Assignment: Read through the lines below and copy the ones holding the string "structures".

*** Opening Given information ***

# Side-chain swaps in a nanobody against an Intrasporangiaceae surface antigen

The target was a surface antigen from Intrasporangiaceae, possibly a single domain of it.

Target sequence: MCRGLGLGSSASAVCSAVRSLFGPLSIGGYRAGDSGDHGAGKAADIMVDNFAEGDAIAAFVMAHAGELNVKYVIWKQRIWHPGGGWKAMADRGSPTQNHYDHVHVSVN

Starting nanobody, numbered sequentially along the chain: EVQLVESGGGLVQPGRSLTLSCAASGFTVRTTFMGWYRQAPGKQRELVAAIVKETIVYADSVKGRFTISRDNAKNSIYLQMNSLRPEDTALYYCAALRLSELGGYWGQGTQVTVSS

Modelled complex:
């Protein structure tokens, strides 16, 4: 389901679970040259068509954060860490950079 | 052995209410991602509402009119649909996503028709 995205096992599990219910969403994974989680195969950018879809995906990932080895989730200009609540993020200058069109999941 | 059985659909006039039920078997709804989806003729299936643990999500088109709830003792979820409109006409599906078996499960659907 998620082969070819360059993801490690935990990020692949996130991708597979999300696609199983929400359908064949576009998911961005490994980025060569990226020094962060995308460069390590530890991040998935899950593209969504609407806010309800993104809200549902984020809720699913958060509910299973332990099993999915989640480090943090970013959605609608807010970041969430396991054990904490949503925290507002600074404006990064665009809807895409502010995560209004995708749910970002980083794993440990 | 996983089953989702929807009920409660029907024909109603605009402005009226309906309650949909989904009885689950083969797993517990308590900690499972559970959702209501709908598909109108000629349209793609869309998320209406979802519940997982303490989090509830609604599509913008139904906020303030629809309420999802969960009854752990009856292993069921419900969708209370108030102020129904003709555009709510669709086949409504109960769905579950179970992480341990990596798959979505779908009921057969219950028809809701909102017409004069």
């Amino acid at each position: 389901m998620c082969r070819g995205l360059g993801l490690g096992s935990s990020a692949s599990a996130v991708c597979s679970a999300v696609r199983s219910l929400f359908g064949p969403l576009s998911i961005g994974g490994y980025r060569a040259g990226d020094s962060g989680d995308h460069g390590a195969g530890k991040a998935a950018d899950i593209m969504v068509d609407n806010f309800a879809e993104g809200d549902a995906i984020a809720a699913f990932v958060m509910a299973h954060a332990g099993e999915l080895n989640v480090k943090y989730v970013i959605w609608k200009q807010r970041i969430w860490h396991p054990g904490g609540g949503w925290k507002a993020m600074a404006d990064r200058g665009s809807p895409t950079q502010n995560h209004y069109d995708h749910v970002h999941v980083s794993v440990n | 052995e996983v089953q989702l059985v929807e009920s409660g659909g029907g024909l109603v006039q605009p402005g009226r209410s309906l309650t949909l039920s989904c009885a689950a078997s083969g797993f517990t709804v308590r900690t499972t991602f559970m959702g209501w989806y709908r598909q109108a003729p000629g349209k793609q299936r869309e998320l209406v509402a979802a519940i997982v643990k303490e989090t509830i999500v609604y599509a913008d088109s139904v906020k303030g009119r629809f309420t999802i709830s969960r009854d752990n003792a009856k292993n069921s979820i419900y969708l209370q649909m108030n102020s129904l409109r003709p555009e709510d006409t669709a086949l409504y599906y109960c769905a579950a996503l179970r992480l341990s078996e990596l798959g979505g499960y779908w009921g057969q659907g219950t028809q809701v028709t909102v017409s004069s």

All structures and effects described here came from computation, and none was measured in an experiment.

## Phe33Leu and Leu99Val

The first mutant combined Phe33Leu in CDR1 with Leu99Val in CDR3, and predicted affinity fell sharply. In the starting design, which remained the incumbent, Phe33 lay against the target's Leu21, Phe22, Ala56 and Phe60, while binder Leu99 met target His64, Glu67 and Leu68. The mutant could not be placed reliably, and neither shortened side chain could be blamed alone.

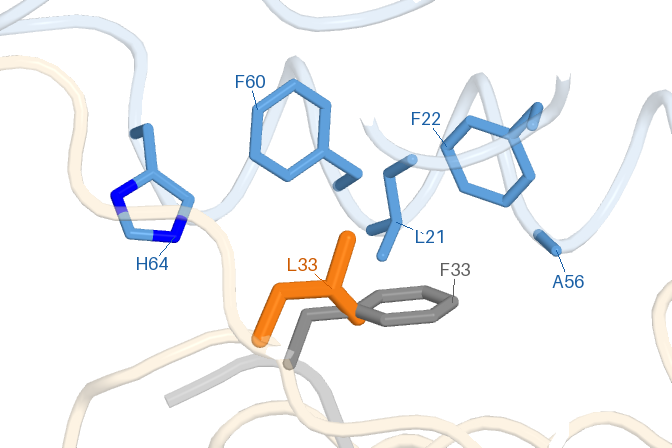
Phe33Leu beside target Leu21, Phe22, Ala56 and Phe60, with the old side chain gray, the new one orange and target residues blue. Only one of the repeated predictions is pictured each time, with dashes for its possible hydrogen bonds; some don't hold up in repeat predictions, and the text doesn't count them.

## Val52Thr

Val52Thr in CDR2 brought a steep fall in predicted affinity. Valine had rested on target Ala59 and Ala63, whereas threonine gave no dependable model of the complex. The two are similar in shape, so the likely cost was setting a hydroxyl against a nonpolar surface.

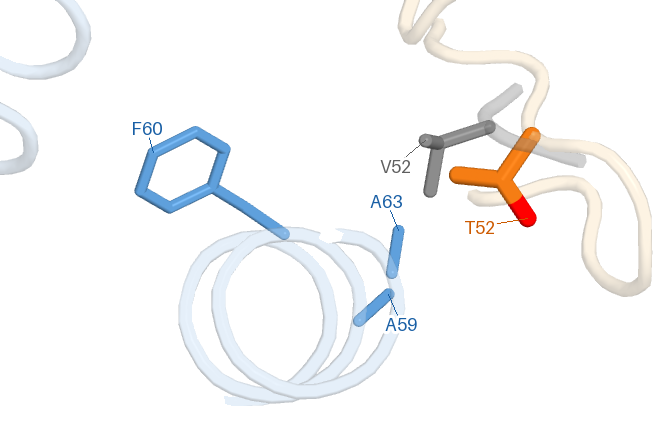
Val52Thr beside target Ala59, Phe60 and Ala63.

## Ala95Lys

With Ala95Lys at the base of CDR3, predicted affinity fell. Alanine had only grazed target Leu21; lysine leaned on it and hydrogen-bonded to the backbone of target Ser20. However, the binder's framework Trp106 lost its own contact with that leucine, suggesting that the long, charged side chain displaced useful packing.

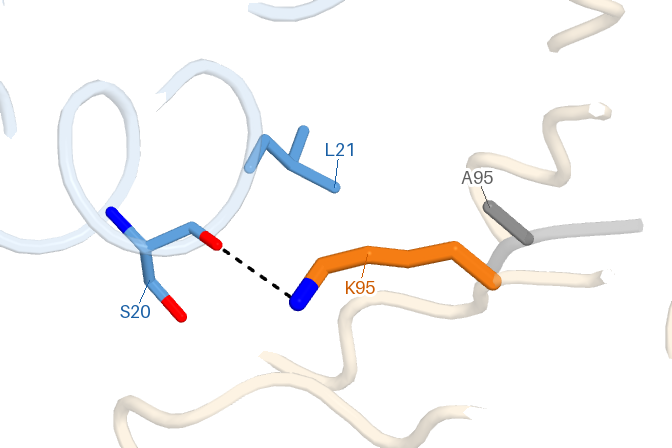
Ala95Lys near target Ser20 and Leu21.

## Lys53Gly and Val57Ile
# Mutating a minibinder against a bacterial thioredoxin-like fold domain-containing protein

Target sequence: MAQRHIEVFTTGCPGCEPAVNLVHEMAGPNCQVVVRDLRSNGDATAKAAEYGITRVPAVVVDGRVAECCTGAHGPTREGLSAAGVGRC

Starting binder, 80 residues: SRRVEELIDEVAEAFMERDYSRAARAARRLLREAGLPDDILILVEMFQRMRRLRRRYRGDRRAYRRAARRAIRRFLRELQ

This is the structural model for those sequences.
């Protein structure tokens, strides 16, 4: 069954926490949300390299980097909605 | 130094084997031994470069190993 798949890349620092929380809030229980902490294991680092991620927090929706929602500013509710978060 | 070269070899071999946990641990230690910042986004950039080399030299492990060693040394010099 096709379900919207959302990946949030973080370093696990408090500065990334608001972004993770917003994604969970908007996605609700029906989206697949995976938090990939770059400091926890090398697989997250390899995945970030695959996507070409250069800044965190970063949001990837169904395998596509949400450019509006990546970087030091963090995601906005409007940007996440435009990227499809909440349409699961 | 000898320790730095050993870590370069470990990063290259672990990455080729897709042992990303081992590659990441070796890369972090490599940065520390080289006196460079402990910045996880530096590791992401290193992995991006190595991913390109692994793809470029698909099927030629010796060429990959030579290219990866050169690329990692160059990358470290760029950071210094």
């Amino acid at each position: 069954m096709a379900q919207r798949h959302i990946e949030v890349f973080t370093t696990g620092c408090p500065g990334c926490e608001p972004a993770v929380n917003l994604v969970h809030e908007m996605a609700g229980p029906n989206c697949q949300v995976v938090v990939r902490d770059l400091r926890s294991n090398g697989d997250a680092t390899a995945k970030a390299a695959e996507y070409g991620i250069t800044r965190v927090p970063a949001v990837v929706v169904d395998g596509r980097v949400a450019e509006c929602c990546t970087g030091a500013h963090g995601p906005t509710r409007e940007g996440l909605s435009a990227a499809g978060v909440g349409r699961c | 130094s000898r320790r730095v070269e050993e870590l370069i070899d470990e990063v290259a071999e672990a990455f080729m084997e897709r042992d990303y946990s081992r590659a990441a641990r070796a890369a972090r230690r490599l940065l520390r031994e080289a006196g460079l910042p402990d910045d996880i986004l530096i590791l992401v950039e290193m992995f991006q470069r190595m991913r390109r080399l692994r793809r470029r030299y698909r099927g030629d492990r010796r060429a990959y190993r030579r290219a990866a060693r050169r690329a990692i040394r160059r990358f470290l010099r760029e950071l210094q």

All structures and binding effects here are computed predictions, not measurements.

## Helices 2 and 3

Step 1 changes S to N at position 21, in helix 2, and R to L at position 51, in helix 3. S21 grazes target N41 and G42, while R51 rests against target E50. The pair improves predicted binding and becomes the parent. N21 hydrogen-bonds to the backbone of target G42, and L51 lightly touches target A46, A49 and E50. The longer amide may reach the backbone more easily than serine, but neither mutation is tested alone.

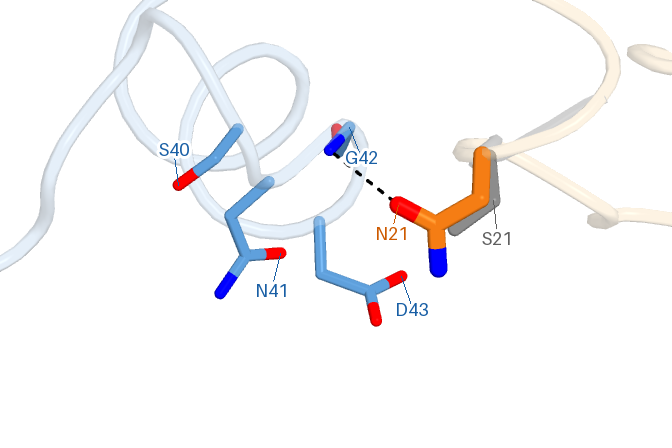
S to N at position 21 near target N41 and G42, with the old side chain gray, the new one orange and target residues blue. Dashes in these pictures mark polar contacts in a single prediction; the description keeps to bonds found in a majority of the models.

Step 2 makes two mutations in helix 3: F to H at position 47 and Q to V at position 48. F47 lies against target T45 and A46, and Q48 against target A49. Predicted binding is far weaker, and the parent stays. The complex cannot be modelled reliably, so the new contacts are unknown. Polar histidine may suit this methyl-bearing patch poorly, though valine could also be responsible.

*** Closing Given information ***

Response for this exercise:
All structures and effects described here came from computation, and none was measured in an experiment.
All structures and binding effects here are computed predictions, not measurements.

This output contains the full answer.